Seleção brasileira de rúgbi em cadeira de rodas celebra vitória histórica no Centro de Treinamento Paralímpico em São Paulo.
(Imagem: Reprodução/Marcello Zambrana/WWR)
O Centro de Treinamento Paralímpico, em São Paulo, foi o palco de um capítulo memorável para o esporte de alto rendimento no país. Ao vencer a Nova Zelândia por 53 a 37, a seleção brasileira despediu-se do Mundial de Rúgbi em cadeira de rodas na 11ª colocação.
O resultado não apenas coroa uma trajetória de superação, mas iguala o melhor desempenho histórico da equipe em mundiais, registrado em 2022 na Dinamarca. Na prática, o feito consolida o Brasil como uma força emergente em uma modalidade tradicionalmente dominada por potências do Hemisfério Norte.
Mesmo sem avançar para a fase eliminatória, a campanha em solo paulista deixou claro que o abismo técnico entre os brasileiros e os principais elencos globais está encolhendo rapidamente. O amadurecimento tático do grupo foi visível ao longo de cada partida.
O que muda na prática para o rúgbi nacional
A consolidação da seleção brasileira na elite global do rúgbi em cadeira de rodas abre portas cruciais para o financiamento e a visibilidade da modalidade.

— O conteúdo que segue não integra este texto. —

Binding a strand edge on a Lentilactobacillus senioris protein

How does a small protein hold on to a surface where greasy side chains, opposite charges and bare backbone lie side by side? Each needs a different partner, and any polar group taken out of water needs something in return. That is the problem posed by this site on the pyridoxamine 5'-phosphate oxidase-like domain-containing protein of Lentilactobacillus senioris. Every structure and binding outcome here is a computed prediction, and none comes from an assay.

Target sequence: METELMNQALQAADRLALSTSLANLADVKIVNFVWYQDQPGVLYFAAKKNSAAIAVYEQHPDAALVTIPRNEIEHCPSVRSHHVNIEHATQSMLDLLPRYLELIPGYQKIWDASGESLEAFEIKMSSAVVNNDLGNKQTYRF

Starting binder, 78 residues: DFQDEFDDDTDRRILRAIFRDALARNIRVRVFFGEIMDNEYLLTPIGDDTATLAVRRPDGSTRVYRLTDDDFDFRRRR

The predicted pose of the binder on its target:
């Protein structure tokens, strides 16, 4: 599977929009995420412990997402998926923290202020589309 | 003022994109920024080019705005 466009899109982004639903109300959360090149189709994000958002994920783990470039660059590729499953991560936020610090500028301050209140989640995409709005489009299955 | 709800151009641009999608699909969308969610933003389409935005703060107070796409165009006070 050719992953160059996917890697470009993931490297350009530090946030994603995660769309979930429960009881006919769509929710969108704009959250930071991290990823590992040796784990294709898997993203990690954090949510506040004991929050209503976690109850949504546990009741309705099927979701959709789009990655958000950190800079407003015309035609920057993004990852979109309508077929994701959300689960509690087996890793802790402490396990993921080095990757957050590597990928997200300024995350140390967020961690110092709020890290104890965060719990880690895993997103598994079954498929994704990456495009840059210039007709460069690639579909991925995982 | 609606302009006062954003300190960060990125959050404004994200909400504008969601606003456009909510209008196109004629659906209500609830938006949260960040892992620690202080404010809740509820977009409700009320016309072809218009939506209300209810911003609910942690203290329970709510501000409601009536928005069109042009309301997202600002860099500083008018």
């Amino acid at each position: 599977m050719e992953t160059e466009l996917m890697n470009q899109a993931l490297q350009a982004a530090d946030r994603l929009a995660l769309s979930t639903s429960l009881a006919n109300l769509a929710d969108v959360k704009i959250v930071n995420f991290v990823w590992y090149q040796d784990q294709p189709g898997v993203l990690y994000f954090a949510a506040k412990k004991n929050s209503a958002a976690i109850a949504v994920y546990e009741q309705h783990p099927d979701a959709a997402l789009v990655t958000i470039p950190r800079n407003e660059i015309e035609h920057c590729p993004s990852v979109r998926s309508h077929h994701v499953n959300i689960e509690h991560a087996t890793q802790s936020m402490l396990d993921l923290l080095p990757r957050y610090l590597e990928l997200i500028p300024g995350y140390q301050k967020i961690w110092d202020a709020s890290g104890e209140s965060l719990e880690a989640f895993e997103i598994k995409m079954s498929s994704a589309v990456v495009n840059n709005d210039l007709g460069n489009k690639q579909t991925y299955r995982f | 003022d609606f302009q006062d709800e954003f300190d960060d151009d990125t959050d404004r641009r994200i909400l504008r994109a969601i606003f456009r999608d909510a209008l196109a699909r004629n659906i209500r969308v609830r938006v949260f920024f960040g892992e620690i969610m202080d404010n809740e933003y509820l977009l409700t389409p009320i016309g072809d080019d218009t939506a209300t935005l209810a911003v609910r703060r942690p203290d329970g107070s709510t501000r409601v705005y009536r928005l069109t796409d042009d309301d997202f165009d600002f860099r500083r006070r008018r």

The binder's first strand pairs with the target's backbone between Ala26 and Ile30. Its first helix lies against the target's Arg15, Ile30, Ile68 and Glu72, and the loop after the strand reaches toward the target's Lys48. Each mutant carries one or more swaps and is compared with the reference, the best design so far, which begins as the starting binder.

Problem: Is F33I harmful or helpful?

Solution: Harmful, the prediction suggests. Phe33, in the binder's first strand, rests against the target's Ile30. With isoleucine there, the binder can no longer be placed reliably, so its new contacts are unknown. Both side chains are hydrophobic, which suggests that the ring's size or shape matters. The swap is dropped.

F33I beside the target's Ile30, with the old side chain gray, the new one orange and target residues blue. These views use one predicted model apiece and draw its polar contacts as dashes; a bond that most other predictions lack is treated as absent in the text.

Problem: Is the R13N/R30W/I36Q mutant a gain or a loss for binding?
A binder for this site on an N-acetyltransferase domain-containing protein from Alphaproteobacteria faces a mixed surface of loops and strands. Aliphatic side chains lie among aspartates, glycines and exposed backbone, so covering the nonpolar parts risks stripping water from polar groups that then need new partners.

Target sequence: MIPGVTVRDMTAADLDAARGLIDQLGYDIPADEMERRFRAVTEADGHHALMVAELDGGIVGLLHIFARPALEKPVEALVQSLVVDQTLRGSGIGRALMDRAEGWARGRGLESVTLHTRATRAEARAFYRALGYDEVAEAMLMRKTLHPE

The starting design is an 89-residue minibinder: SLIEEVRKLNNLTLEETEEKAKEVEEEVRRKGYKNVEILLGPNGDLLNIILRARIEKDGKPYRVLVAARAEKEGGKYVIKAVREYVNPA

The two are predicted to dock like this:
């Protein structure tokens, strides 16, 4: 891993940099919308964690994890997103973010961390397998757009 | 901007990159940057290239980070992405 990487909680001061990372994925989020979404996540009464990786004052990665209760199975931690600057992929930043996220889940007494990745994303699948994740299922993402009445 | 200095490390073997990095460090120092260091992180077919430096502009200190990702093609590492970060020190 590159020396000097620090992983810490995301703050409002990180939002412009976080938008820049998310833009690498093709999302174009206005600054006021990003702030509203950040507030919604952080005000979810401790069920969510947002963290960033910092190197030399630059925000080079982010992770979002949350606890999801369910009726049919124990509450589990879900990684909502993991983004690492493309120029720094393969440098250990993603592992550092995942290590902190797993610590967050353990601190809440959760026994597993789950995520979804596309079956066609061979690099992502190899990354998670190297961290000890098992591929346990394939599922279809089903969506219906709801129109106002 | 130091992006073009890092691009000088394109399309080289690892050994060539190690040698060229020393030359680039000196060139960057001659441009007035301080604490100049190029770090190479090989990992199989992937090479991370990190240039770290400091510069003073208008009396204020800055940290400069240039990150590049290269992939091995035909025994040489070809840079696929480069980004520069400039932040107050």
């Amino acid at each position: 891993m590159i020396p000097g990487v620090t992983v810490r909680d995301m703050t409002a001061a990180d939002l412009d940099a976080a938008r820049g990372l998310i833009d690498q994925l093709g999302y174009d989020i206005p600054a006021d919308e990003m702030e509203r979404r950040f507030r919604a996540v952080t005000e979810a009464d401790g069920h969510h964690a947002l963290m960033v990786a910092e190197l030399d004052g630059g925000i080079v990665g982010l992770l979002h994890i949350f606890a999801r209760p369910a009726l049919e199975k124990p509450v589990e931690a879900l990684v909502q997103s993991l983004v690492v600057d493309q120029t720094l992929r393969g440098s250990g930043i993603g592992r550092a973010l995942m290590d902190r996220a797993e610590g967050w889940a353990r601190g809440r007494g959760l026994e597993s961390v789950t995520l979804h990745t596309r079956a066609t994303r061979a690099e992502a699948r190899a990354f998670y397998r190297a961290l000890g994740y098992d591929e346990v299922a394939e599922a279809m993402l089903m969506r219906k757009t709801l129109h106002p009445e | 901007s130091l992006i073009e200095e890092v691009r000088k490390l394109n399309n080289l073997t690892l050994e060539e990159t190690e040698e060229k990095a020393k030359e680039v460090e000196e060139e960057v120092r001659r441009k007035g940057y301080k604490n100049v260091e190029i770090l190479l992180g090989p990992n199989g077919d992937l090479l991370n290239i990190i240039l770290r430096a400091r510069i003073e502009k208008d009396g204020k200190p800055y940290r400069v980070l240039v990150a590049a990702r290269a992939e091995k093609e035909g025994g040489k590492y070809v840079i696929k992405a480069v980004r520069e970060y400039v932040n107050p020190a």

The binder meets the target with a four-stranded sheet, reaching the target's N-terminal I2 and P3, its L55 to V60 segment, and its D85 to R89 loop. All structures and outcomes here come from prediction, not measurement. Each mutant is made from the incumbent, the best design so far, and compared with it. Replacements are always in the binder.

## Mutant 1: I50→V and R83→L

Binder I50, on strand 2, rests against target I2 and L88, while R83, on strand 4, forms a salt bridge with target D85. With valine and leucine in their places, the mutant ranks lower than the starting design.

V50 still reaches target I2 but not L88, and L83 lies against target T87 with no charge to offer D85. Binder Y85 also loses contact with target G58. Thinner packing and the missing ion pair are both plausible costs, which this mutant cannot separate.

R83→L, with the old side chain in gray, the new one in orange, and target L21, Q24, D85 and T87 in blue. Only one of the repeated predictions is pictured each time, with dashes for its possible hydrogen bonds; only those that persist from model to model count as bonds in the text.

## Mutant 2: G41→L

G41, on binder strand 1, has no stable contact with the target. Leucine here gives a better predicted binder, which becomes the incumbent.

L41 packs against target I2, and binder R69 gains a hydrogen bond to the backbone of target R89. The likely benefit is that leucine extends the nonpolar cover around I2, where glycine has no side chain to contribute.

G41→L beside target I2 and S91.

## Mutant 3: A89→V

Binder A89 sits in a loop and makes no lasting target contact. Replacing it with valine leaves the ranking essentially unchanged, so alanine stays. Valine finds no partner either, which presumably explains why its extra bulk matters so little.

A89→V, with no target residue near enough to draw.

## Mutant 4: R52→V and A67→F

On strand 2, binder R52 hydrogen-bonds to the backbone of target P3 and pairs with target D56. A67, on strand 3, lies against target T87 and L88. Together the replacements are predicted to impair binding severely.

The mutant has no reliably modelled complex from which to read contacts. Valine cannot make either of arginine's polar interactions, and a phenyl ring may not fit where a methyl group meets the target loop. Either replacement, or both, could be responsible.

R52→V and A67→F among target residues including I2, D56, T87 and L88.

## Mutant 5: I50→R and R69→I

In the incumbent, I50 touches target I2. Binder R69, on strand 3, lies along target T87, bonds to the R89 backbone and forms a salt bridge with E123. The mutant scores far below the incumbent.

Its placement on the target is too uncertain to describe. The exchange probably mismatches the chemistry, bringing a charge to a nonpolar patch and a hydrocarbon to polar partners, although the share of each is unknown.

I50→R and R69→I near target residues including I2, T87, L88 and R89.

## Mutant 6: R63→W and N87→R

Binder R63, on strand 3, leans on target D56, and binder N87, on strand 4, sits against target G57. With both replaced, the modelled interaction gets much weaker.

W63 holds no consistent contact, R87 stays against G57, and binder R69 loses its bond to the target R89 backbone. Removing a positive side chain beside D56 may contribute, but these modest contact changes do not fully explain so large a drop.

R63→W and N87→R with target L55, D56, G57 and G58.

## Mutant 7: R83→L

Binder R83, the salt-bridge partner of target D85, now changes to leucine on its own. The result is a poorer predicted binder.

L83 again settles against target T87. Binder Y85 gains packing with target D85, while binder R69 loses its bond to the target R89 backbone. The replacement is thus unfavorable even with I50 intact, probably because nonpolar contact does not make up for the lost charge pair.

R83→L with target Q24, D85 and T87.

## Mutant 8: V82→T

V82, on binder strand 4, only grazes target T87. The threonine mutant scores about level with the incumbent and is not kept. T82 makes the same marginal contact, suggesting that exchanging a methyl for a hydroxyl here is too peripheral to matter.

Sediando o campeonato pela primeira vez na América do Sul, o país demonstrou capacidade técnica e estrutural de nível internacional.
Para Júlio Braz, um dos principais pilares do elenco brasileiro, a evolução constante é o maior patrimônio dessa jornada. Em depoimento ao Comitê Paralímpico Brasileiro, o atleta reforçou a força coletiva do elenco e a importância de enfrentar adversários do primeiro escalão mundial.
E essa evolução é baseada em dados concretos. Durante a fase de grupos, o Brasil não se limitou a competir; o time conquistou vitórias expressivas, incluindo um triunfo apertado contra o Canadá por 49 a 48, além de bater os próprios neozelandeses em duas oportunidades distintas.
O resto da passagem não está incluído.